Hinzu kommen Milliarden, die der Bund etwa für Integrationsprogramme und zusätzliche Hartz-4-Lasten einkalkulieren muss. Ob dies ohne Steuererhöhungen zu bezahlen ist, ist unklar. Gabriel will aber nicht der Erste sein, der das fordert. So hat er sich zur Finanzierung lieber gar nicht geäußert.

Der Riss geht mitten durch die SPD - und ihre Wählerschaft

Und die Debatte, ob der Flüchtlingszustrom aktuell etwa durch Transitzonen an den Grenzen zu steuern ist, bringt die Genossen schon wieder ins Schwimmen. Die Frage spaltet ja auch die SPD: Wer immer in Rathäusern oder Landesregierungen Verantwortung trägt, drängt die Parteispitze zu einem Stopp-Signal. Die Parteilinke dagegen gibt noch immer die Gralshüterin des Asylrechts, als sei nichts geschehen.

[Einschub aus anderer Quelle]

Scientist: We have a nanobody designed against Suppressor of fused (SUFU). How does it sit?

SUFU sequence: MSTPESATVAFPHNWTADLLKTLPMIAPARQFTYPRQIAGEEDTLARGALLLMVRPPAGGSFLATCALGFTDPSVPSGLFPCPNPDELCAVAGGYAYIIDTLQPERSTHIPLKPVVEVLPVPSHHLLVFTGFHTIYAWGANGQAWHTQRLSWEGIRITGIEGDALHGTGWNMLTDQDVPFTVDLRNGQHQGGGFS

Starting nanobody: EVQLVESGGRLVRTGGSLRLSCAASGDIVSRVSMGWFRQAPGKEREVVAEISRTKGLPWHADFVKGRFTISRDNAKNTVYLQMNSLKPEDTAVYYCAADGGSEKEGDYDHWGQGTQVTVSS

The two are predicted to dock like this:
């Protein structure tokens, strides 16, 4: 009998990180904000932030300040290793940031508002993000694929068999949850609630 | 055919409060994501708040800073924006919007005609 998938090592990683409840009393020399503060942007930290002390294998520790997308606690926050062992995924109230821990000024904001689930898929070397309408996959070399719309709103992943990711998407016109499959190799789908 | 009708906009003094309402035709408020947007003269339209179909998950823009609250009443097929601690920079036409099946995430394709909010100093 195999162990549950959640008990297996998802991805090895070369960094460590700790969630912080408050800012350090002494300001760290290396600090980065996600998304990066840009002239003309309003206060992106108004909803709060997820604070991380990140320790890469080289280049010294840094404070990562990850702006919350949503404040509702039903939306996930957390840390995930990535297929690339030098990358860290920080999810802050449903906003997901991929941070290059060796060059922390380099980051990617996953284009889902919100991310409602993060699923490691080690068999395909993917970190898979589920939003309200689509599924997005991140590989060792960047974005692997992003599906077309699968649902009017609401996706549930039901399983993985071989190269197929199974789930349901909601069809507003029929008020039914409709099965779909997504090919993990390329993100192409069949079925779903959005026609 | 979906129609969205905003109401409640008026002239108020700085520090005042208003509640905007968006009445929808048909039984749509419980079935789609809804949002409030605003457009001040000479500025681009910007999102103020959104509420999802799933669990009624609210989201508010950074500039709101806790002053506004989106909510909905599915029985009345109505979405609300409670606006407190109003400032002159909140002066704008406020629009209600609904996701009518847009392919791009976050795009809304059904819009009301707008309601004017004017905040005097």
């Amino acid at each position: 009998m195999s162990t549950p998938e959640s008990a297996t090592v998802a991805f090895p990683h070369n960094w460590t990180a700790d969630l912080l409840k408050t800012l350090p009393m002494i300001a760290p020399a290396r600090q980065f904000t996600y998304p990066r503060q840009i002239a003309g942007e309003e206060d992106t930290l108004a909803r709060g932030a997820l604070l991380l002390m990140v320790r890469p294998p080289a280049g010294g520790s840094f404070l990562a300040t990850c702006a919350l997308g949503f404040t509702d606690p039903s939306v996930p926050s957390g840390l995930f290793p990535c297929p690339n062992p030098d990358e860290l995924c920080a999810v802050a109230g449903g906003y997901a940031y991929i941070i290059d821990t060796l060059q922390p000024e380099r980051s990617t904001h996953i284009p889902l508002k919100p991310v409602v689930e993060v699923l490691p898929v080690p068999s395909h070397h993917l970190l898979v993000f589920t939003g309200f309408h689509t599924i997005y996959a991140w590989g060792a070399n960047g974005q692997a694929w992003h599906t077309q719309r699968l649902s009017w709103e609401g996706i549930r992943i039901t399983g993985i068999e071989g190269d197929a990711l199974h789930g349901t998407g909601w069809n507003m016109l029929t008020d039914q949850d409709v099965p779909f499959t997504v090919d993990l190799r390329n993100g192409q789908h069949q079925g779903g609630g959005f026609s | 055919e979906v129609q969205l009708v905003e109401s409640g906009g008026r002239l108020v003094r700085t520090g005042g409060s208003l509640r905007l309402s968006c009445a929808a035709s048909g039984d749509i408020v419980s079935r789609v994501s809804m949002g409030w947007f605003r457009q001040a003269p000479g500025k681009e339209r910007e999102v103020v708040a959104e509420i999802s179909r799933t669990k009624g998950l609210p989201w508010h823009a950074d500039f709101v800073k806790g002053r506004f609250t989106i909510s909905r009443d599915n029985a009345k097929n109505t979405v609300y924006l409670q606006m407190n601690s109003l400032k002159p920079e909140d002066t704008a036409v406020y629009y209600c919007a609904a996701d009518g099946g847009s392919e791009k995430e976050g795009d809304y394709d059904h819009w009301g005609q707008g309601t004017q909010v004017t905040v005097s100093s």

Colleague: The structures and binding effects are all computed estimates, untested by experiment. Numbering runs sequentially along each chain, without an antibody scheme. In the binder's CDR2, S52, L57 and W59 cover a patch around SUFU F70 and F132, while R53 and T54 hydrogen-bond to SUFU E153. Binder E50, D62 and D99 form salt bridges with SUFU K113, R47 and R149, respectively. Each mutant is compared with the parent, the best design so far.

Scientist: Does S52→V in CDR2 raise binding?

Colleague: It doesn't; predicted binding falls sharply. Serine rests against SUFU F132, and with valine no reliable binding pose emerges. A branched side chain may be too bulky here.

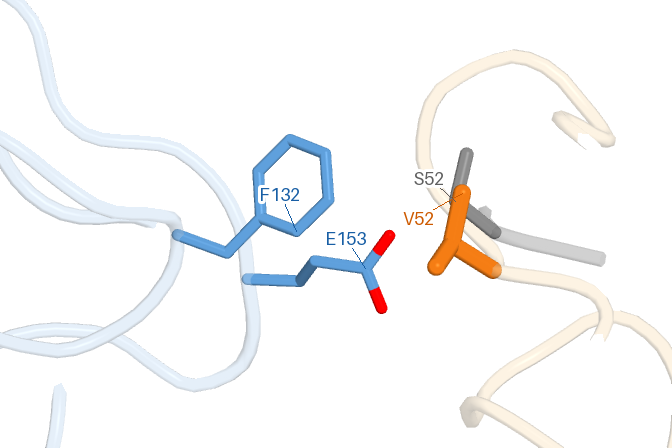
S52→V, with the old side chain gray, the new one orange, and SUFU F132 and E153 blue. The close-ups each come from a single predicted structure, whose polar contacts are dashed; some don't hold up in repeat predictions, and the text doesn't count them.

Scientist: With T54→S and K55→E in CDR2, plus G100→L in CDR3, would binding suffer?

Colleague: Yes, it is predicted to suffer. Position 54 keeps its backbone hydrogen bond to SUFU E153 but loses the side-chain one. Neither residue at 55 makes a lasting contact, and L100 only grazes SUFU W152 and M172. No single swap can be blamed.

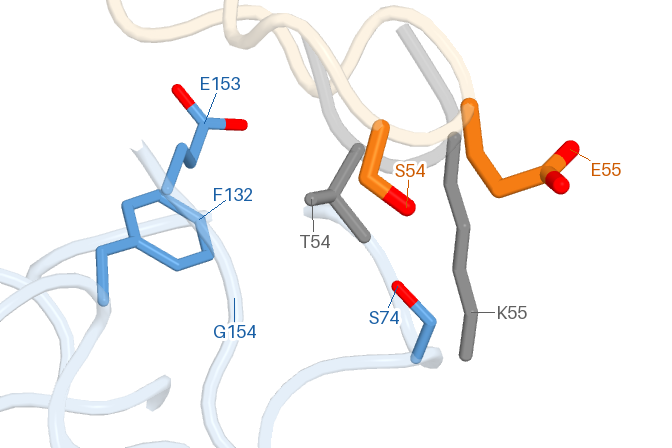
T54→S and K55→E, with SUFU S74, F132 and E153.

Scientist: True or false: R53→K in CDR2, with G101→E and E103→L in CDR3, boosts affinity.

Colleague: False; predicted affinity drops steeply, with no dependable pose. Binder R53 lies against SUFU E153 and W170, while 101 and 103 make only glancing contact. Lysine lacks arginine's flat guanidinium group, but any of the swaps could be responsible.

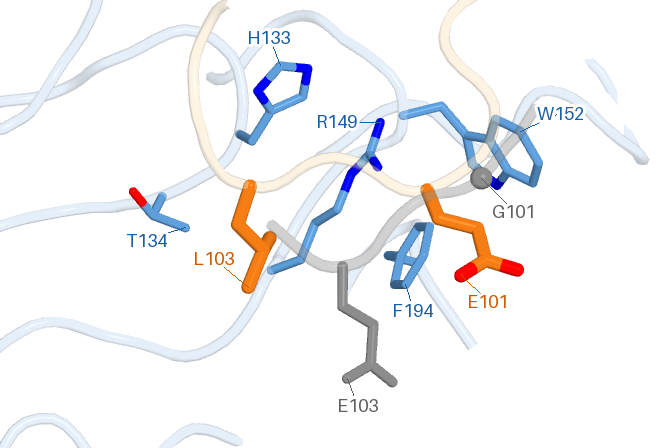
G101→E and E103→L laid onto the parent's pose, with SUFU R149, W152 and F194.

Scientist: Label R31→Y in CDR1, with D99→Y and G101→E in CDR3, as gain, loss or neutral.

Der Riss geht mitten durch die SPD – und ihre Wählerschaft. Die Hälfte der SPD-Anhänger steht nach neuen Umfragen hinter Merkels Kurs, die andere Hälfte lehnt ihn ab. Gut möglich, dass darauf Gabriels Dünnhäutigkeit beruht. So vernünftig sein Mittelweg zwischen Merkel und Seehofer erscheint – ob die SPD ihm folgt, wenn es erst konkret wird, ist noch nicht geklärt.